Il Congressional Budget Office ha comunicato che le stime degli effetti e dei costi del Build Back better Act richiederanno tempo e non è ancora definita la data della loro pubblicazione. In settimana verrà rilasciata qualche stima parziale di alcuni sotto-insiemi di misure.

– L’UNEP ha pubblicato una prima stima delle implicazioni della COP26 sulle emissioni di gas serra: i nuovi impegni, inclusi quelli condizionati, se totalmente rispettati ridurranno le emissioni nel 2030 a 48 GtCO2e, soltanto 1,5 in meno rispetto alla situazione precedente la COP26.

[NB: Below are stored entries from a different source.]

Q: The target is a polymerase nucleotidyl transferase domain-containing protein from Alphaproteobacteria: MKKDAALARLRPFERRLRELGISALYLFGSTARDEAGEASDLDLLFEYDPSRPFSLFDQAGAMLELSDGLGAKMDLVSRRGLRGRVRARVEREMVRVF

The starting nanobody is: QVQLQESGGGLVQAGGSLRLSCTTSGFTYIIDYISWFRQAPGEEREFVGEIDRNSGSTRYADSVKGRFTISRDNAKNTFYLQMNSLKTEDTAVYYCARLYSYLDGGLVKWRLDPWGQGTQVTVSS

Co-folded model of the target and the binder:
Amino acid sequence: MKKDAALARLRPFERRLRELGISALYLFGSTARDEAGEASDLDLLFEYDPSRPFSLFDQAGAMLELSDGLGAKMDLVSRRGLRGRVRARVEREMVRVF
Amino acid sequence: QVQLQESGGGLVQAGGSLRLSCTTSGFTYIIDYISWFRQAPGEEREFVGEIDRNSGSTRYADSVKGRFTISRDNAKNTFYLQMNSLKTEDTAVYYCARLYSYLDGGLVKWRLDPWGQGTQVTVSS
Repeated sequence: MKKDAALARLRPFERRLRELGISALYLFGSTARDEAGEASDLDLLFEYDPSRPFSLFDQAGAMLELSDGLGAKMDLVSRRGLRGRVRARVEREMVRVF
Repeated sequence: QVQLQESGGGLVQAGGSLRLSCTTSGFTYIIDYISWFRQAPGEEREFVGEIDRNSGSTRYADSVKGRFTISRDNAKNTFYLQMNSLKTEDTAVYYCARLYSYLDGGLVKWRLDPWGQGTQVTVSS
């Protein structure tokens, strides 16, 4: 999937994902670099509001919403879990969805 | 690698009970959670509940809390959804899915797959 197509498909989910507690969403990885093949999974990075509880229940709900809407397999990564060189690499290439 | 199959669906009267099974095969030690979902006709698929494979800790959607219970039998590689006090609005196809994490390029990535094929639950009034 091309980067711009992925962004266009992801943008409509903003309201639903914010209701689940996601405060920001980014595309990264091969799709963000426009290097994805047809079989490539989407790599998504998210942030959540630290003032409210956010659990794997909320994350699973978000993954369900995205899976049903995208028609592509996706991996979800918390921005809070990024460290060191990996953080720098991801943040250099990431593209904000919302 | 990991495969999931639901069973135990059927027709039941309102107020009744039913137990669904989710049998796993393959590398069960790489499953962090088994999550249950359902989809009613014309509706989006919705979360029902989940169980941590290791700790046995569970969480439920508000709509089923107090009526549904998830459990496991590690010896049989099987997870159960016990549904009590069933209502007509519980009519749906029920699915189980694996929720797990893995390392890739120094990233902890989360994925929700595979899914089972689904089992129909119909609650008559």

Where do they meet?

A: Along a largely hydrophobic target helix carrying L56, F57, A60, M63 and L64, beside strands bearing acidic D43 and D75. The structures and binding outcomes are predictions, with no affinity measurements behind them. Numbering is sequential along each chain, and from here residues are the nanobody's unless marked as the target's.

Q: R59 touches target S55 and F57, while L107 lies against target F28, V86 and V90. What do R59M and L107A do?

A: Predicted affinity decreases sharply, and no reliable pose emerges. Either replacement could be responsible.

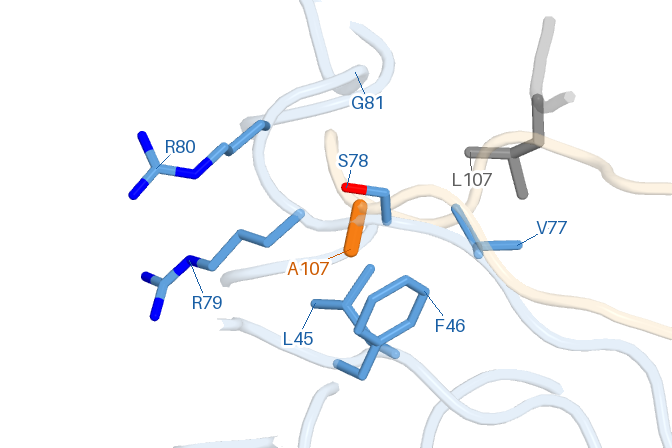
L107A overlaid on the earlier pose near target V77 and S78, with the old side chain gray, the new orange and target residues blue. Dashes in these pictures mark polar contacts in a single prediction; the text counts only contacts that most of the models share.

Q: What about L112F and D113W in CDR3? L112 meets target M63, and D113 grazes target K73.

Il divario rispetto al livello di emissioni necessario per contenere l’incremento di temperatura entro 1,5°C è pari a 23,5 GtCO2e; anche l’obiettivo di limitare l’incremento a 2°C è lontano (gap pari a 9 GtCO2e). La stima centrale di rialzo della temperatura media al 2100 è di 2,5°C nel migliore dei casi.

– In Cina l’inflazione dei prezzi al consumo è salita da 0,7% a/a in settembre a 1,5% a/a in ottobre, superando le attese (Consenso Bloomberg: 1,4%) e registrando un aumento dello 0,7% m/m, il più alto da febbraio. L’aumento dei costi delle utenze domestiche (2,0% m/m) e dei carburanti (+4,5% m/m), in seguito alla crisi energetica e alla revisione dei prezzi decisa dal Governo, hanno fornito i maggiori contributi al rialzo. A questi in ottobre si è aggiunto, dopo mesi di ribassi, un aumento dei prezzi degli alimentari (+0,7% m/m) trainato dal comparto della verdura che ha risentito degli effetti negativi delle alluvioni, aumento che dovrebbe però rivelarsi temporaneo.

Nel resto dei comparti le pressioni inflattive restano contenute: l’inflazione core è salita solo marginalmente da 1,2% a/a in settembre a 1,3% a/a in ottobre. L’inflazione dei prezzi alla produzione è invece balzata a 13,5% in ottobre da 10,7% a/a in settembre, trainata al rialzo dall’aumento dei prezzi dei prodotti industriali e dai prezzi delle materie prime, in particolare carburanti, materiali da costruzione e minerali non ferrosi.